シロップは、表9のNo,31に示す配合に従い、ミキサー(商品名:スーパーミキサー、ヤスダファインテ社製)で混合し、UHT殺菌機(商品名:プレート式UHT殺菌機、森永エンジニアリング社製)で125℃に加熱して2秒間保持した後、10℃に冷却してタンク(商品名:Bパス、ヤスダファインテ社製)に貯蔵して調製した。
Figure 2009005626
Figure 2009005626
2段充填できる充填機(商品名:MTYパッカー、トーワテクノ社製)のメインフィラーにプリン原料液を、ポストフィラーにシロップをそれぞれ導き入れ、プラスチック容器(商品名:PPデザート;岸本産業社製)にメインフィラーでプリン原料液を80g充填し、続いてポストフィラーでシロップを5g充填した。
その後、プリン原料液とシロップを充填した容器を、40℃の水を3cmの深さに入れたアルミトレーに入れ、アルミトレーごとオーブン(商品名:CERAMIC MICRO COMPUTER OVEN、久電舎製)で加熱する。加熱は、加熱開始から45分でプリン原料液に中心温度が80℃になるようにヒーターを調整して、60分行った。その後、オーブンから容器を取り出し、冷蔵庫でプリンの中心温度が20℃になるまで冷却した。
ヒートシール装置(商品名:Auto Cup Sealer、サニーパッケージ社製)のリテーナーに容器を収め、蓋ロール(商品名:ナイロンフィルム蓋、東洋アルミニウム社製)を被せ、ヒートシーラーで熱圧シールし、トリミングカッターでフィルムを切り離して密封した。
密封した容器を冷蔵庫に入れて冷却し、プリンの中心温度が10℃になるまで冷却して、3種類のカラメルシロップ入りのカスタードプリンを製造した。
(評価・結果)
このプリンを試験1と同様の方法で、破断時の応力、歪、弾性率を測定し、この結果を表10に示す。
表10より、膜処理乳を用いたNo,21〜23はいずれも弾性率が低めであることが分る。

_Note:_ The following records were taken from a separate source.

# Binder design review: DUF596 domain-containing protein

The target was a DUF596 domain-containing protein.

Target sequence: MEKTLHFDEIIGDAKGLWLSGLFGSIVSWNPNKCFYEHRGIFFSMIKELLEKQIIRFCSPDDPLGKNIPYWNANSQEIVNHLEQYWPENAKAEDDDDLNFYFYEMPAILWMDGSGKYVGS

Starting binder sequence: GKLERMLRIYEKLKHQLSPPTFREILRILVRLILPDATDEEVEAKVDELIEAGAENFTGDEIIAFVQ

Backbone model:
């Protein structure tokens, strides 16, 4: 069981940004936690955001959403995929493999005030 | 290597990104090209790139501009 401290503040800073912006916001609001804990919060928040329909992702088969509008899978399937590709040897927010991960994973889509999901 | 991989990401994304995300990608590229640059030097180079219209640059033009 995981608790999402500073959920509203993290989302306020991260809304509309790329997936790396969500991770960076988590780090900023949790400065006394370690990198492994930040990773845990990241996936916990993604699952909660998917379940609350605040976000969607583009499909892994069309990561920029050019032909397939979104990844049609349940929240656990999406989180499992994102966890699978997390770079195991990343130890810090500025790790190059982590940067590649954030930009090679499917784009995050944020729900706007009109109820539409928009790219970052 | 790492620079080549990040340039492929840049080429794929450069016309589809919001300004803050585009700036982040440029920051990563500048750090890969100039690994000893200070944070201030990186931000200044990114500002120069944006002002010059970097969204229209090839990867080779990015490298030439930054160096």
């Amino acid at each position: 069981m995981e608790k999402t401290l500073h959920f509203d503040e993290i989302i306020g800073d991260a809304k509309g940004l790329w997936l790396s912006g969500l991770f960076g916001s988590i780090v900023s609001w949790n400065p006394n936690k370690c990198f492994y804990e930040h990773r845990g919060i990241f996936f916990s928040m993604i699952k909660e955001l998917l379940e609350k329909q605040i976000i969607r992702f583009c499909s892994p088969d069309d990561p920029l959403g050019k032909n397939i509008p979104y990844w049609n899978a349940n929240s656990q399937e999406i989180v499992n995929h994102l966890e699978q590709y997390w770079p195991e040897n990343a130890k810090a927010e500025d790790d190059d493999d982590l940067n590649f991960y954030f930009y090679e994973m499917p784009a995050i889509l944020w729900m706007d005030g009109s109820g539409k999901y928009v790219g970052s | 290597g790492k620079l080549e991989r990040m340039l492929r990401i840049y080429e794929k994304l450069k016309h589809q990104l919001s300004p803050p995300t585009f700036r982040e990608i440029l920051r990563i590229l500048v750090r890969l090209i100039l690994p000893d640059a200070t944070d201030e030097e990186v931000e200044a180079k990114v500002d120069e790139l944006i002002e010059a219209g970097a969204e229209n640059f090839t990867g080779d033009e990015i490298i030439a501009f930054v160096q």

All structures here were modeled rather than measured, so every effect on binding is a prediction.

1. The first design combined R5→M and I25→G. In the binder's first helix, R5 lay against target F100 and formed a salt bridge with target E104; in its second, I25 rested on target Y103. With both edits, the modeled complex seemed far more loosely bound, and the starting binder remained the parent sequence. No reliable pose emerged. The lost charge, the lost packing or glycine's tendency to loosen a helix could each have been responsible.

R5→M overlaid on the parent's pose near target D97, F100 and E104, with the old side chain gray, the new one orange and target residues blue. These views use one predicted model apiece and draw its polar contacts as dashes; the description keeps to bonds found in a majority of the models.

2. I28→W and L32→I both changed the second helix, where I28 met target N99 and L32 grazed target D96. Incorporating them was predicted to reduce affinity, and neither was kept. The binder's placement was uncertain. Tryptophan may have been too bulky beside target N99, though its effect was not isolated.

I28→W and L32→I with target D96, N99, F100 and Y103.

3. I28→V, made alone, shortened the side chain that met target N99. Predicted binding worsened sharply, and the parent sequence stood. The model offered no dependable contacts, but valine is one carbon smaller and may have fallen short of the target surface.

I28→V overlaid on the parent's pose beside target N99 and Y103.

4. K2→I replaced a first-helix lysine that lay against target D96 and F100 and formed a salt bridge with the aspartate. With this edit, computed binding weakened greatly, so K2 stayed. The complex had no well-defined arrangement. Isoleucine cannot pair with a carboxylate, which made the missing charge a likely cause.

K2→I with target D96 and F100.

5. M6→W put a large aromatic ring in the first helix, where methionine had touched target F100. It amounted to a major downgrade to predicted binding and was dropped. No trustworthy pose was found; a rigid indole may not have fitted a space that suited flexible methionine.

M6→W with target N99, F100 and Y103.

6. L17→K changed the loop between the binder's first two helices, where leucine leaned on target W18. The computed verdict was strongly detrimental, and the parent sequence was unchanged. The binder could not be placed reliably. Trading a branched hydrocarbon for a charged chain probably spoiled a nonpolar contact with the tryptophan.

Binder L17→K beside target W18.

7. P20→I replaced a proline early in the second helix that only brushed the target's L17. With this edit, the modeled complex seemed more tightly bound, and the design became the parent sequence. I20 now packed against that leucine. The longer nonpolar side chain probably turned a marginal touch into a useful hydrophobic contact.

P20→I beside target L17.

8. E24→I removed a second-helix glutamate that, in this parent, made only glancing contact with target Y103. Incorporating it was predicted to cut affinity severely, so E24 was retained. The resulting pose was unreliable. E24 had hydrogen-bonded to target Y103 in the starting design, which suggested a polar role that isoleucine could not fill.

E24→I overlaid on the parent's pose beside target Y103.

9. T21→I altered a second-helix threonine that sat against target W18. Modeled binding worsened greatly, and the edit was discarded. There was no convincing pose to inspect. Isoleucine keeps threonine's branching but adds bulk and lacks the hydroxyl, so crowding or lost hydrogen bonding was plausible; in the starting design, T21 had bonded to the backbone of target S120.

これ等のカラメルシロップ入りのカスタードプリンは、風味、外観共に良好であり、カスタード風味に富み、軟らかく、嗜好的に優れたものであった。
Figure 2009005626

Claims (3)

  1. 卵及び膜処理乳を含むプリン原料液を加熱凝固させてなるプリンであって、
    前記膜処理乳が、脱脂した乳を、ナノ濾過膜、限外濾過膜、精密濾過膜から選択されるいずれかの膜で濾過処理して得た膜不通過成分であることを特徴とするプリン。
  2. 前記膜処理乳中におけるタンパク質に対する灰分の割合が16質量%以下である、請求項1記載のプリン。
  3. 前記膜処理乳中のタンパク質が、プリン原料液全量に対して2〜4質量%である請求項1又は2記載のプリン。